'''

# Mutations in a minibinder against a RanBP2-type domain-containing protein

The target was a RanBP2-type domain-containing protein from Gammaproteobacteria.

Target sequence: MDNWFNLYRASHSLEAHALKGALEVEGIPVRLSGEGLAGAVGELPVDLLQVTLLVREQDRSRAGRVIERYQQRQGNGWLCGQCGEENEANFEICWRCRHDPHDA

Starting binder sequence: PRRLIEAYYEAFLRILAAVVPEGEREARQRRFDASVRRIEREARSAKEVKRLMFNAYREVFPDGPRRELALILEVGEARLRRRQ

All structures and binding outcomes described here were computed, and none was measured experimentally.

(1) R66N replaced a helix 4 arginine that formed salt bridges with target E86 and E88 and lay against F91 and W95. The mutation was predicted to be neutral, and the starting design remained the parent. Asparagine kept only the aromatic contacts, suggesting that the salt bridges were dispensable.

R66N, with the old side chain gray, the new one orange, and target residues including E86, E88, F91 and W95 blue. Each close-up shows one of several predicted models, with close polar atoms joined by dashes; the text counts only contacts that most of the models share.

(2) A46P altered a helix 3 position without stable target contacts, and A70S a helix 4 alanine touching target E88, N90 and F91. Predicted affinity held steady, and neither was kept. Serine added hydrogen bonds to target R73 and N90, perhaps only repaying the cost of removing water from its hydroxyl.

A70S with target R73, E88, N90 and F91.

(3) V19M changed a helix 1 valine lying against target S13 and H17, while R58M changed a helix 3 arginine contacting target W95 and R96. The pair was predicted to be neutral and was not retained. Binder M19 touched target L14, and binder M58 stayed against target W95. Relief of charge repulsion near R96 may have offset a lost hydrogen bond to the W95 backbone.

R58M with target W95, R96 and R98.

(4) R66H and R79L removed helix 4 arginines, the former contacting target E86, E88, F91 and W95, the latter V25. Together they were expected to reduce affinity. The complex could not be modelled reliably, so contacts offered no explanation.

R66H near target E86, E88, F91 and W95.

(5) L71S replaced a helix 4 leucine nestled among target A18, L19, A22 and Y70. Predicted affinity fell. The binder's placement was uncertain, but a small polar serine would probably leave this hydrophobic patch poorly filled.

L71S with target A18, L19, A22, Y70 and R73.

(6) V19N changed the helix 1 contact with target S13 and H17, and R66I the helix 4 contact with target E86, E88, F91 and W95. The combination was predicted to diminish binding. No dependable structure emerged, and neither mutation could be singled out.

'''

*EXERCISE INSTRUCTIONS*.
Return exactly, and only, the lines above starting at the line that contains "All structures and" and ending at the line that contains "(3) V19M changed".

*SOLUTION BELOW*.
All structures and binding outcomes described here were computed, and none was measured experimentally.

(1) R66N replaced a helix 4 arginine that formed salt bridges with target E86 and E88 and lay against F91 and W95. The mutation was predicted to be neutral, and the starting design remained the parent. Asparagine kept only the aromatic contacts, suggesting that the salt bridges were dispensable.

R66N, with the old side chain gray, the new one orange, and target residues including E86, E88, F91 and W95 blue. Each close-up shows one of several predicted models, with close polar atoms joined by dashes; the text counts only contacts that most of the models share.

(2) A46P altered a helix 3 position without stable target contacts, and A70S a helix 4 alanine touching target E88, N90 and F91. Predicted affinity held steady, and neither was kept. Serine added hydrogen bonds to target R73 and N90, perhaps only repaying the cost of removing water from its hydroxyl.

A70S with target R73, E88, N90 and F91.

(3) V19M changed a helix 1 valine lying against target S13 and H17, while R58M changed a helix 3 arginine contacting target W95 and R96. The pair was predicted to be neutral and was not retained. Binder M19 touched target L14, and binder M58 stayed against target W95. Relief of charge repulsion near R96 may have offset a lost hydrogen bond to the W95 backbone.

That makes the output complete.